WORK ORDER —
Scan the material below for the word "mutant", then copy every line in which it appears.

(Beginning of RECORDS FOR THE TASK)

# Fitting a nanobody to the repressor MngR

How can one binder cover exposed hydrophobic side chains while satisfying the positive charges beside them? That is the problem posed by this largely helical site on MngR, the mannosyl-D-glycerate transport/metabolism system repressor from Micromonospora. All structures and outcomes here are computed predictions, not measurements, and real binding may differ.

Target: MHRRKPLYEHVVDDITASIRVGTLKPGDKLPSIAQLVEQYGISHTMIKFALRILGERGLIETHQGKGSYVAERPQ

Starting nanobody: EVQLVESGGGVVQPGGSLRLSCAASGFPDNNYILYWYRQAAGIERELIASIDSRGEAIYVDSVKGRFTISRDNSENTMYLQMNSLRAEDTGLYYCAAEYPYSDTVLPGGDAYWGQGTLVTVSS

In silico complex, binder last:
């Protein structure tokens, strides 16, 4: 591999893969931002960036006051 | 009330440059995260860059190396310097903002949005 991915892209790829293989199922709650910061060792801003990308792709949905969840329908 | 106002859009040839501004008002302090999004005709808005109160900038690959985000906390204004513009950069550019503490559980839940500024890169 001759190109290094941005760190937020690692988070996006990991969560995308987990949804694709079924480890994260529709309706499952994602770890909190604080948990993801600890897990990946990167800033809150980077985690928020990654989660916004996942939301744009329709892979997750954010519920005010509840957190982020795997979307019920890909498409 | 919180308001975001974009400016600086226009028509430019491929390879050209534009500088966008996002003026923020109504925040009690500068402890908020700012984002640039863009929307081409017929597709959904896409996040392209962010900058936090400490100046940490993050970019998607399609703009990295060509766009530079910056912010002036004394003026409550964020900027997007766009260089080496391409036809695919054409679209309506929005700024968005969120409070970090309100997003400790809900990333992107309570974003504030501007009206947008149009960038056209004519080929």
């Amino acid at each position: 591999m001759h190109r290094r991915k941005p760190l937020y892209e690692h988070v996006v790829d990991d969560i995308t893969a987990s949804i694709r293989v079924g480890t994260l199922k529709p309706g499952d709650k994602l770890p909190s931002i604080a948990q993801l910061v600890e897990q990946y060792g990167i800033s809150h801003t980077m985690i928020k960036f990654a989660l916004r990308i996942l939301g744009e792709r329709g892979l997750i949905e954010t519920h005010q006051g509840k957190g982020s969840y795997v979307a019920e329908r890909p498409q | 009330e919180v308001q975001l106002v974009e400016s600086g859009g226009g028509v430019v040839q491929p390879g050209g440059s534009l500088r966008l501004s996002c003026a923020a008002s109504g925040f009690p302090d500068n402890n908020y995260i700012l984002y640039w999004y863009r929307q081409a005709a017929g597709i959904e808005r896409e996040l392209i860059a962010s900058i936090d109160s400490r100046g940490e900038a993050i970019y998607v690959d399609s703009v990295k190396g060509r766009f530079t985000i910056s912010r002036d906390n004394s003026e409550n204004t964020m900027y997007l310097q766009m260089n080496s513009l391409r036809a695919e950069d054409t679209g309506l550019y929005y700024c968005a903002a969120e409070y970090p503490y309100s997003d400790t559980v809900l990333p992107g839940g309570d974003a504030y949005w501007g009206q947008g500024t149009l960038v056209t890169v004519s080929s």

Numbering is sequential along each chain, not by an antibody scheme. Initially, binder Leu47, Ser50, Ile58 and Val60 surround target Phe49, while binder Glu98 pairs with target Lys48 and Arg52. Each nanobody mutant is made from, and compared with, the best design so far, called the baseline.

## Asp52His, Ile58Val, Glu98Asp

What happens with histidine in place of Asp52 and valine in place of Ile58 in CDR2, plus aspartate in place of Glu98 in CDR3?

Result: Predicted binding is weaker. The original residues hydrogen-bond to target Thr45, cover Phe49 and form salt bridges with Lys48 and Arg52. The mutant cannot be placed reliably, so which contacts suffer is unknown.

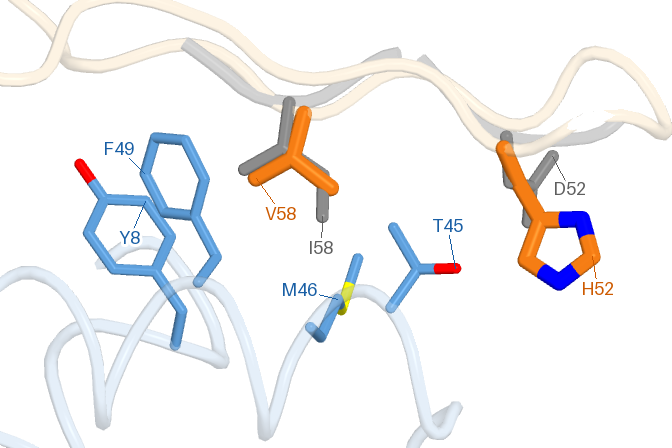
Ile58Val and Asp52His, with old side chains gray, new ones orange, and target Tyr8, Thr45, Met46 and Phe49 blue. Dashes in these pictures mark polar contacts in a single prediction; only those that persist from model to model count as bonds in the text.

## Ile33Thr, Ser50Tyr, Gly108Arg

(End of RECORDS FOR THE TASK)

RESPONSE —
Numbering is sequential along each chain, not by an antibody scheme. Initially, binder Leu47, Ser50, Ile58 and Val60 surround target Phe49, while binder Glu98 pairs with target Lys48 and Arg52. Each nanobody mutant is made from, and compared with, the best design so far, called the baseline.
Result: Predicted binding is weaker. The original residues hydrogen-bond to target Thr45, cover Phe49 and form salt bridges with Lys48 and Arg52. The mutant cannot be placed reliably, so which contacts suffer is unknown.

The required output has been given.